The Gamma Transmission Strategy Simulator, built using Streamlit, is an advanced educational tool that models this very mechanism. Designed for traders, quants, and students of market microstructure, it provides a hands-on simulation of how gamma squeezes in key NAS100 stocks like Apple (AAPL), Microsoft (MSFT), and NVIDIA (NVDA) can create predictable momentum that transmits across the entire index.
This article offers a comprehensive analysis of the readme.txt associated with app2.py, unpacking its technical architecture, strategic logic, mathematical foundations, and educational value. By the end, you'll understand not only how this simulator works — but why it matters in today’s algorithm-driven markets.
1. What Is the Gamma Transmission Strategy?
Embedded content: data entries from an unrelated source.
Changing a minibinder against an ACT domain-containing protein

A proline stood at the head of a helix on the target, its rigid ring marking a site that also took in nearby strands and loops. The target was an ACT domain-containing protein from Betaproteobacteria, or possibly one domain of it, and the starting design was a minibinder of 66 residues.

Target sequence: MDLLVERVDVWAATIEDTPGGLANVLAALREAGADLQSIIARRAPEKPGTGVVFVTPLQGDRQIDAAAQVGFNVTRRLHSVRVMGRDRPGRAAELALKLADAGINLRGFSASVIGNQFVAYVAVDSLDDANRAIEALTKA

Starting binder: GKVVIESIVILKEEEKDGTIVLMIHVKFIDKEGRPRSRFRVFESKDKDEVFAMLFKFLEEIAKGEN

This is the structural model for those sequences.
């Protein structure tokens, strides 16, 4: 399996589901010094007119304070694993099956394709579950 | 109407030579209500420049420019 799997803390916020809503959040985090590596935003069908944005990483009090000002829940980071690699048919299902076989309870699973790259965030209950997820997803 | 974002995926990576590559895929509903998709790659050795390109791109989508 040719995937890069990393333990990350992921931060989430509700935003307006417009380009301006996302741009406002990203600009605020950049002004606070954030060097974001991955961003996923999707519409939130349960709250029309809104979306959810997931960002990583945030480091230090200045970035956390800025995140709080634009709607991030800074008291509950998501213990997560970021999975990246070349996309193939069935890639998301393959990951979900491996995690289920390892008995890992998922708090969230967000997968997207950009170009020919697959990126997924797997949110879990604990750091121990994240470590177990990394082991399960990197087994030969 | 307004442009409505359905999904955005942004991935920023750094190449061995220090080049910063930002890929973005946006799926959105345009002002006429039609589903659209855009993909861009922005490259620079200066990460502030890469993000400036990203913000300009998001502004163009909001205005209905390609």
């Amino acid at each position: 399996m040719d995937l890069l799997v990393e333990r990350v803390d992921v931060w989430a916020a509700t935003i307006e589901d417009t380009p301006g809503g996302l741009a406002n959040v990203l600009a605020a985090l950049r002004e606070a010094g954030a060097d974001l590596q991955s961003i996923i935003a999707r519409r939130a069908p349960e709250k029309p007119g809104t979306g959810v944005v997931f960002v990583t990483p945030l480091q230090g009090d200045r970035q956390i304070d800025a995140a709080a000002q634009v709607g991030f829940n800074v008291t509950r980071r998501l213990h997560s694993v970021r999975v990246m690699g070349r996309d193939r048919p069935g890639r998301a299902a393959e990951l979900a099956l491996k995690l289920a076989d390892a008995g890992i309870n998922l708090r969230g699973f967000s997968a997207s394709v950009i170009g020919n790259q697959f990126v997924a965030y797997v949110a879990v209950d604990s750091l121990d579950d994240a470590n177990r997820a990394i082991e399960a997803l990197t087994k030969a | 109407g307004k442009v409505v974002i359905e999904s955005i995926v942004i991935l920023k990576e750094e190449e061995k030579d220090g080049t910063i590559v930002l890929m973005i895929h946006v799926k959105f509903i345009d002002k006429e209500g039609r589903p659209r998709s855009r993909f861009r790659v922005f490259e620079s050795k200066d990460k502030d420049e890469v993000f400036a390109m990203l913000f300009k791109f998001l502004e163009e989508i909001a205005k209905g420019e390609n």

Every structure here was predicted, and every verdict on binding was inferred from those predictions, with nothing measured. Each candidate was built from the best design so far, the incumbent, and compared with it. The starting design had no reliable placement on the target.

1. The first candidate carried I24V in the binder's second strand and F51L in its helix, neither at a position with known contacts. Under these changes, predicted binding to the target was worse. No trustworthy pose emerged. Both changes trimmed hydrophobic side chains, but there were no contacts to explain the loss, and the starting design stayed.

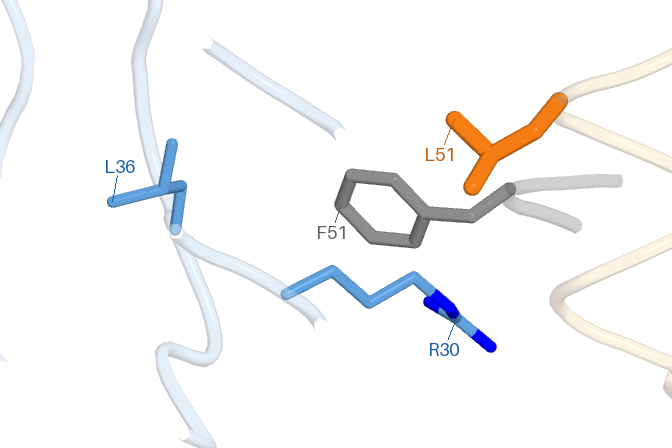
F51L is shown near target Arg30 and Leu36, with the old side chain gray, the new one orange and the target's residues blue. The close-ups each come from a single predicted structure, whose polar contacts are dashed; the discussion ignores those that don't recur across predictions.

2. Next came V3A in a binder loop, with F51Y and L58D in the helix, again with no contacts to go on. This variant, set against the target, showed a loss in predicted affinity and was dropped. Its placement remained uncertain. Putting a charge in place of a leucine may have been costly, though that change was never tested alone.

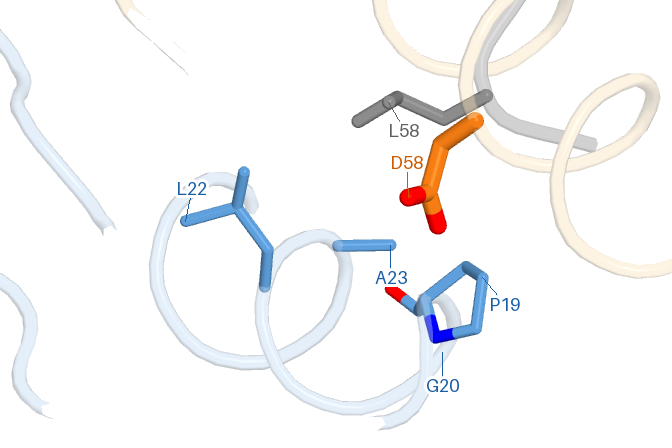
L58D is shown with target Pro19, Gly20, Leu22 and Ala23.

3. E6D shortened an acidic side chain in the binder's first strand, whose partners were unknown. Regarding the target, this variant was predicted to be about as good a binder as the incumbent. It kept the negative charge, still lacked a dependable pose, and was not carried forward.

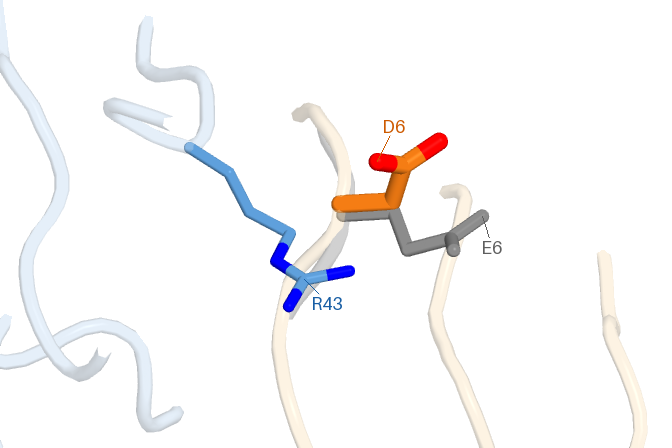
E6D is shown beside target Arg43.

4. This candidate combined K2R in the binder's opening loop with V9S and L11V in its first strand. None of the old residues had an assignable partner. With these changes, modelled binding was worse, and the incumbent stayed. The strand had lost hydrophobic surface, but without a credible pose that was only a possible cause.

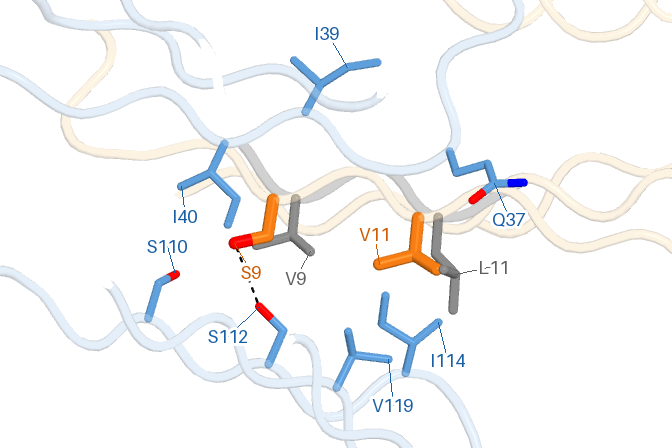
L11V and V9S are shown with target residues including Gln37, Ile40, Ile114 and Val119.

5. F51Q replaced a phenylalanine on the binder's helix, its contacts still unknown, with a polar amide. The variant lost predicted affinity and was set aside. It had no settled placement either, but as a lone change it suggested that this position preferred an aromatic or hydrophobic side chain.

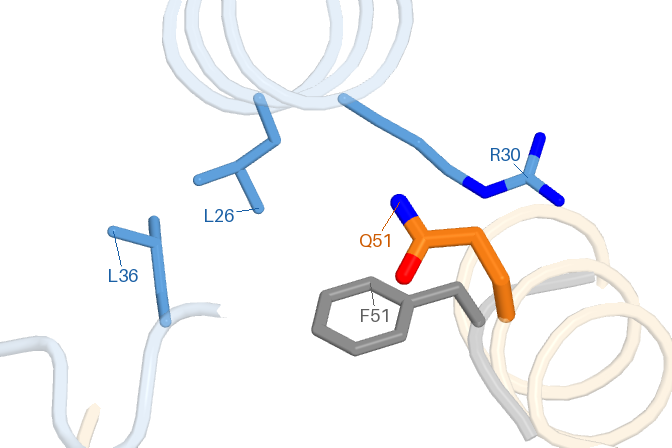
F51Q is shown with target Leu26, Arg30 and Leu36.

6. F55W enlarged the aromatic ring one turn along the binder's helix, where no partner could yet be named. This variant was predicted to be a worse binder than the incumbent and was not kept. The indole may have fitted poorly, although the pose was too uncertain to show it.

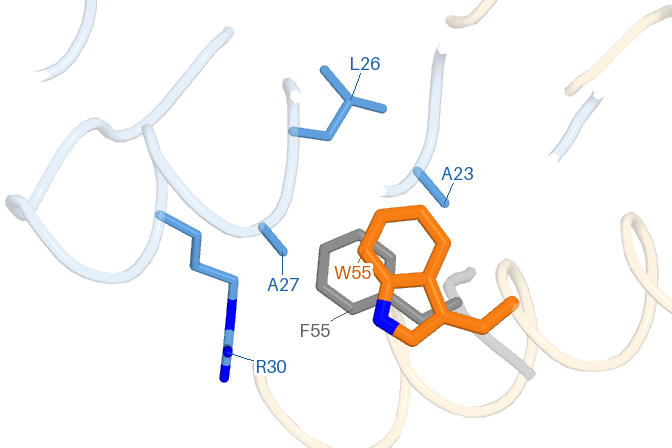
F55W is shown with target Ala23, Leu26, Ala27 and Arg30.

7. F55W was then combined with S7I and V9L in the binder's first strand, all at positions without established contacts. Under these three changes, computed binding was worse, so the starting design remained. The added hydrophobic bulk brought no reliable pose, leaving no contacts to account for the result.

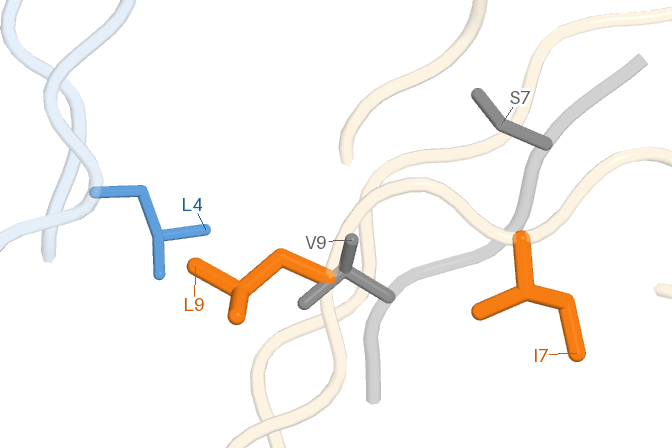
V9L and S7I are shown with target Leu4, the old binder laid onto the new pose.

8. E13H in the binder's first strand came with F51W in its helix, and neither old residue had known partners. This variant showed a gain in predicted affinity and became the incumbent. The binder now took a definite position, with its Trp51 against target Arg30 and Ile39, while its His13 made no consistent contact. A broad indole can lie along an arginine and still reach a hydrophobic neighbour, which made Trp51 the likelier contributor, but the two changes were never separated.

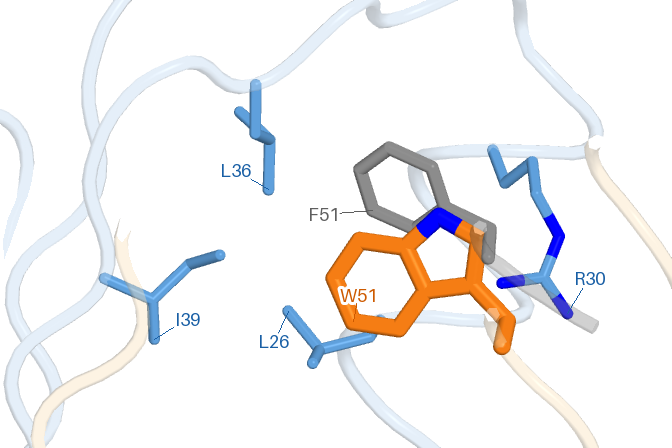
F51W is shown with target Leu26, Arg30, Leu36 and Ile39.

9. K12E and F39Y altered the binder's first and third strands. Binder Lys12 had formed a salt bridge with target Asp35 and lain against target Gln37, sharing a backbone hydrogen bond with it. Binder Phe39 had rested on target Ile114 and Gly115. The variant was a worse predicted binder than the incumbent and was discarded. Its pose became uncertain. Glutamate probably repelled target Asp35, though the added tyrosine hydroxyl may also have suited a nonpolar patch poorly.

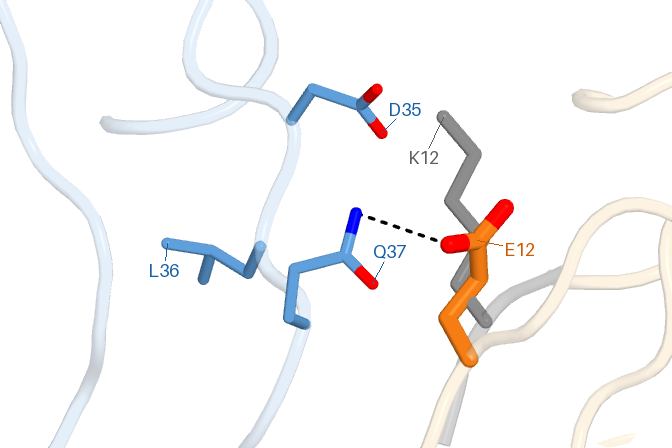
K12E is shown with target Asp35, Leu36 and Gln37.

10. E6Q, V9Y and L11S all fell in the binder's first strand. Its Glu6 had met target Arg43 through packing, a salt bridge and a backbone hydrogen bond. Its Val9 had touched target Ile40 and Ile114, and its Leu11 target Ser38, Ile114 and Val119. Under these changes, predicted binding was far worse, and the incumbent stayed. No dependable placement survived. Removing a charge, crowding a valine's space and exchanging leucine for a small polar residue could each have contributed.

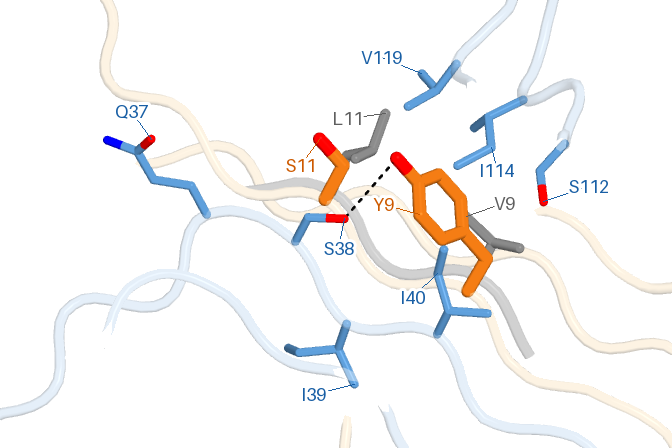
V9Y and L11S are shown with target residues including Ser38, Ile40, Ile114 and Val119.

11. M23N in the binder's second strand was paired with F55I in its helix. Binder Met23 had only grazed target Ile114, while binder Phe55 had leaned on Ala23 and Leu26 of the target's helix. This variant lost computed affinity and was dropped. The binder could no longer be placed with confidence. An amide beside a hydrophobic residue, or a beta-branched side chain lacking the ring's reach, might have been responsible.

At its core, the Single-Stock Gamma Transmission Strategy exploits a well-documented market inefficiency rooted in options market microstructure. It hinges on one key insight:
When a heavily weighted stock in the NAS100 experiences a gamma squeeze, options dealers are forced to hedge — and their hedging behavior creates momentum that lifts the entire index.
Let’s break that down.
The Role of Market Makers and Gamma Exposure
Options market makers (dealers) earn profits from bid-ask spreads, but they do so while remaining delta-neutral — meaning they don’t want exposure to directional price moves. To maintain neutrality, they dynamically adjust their hedges based on their Greek exposures, particularly gamma.
Gamma measures how fast an option’s delta changes with respect to the underlying asset’s price.
High gamma means small price moves cause large changes in delta.
When gamma is concentrated (e.g., at key strike prices), even minor price breaks can force dealers to buy or sell aggressively to rebalance.
This creates a positive feedback loop:
Price rises → Dealer delta increases → Dealer buys more to stay neutral → Price rises further → Repeat.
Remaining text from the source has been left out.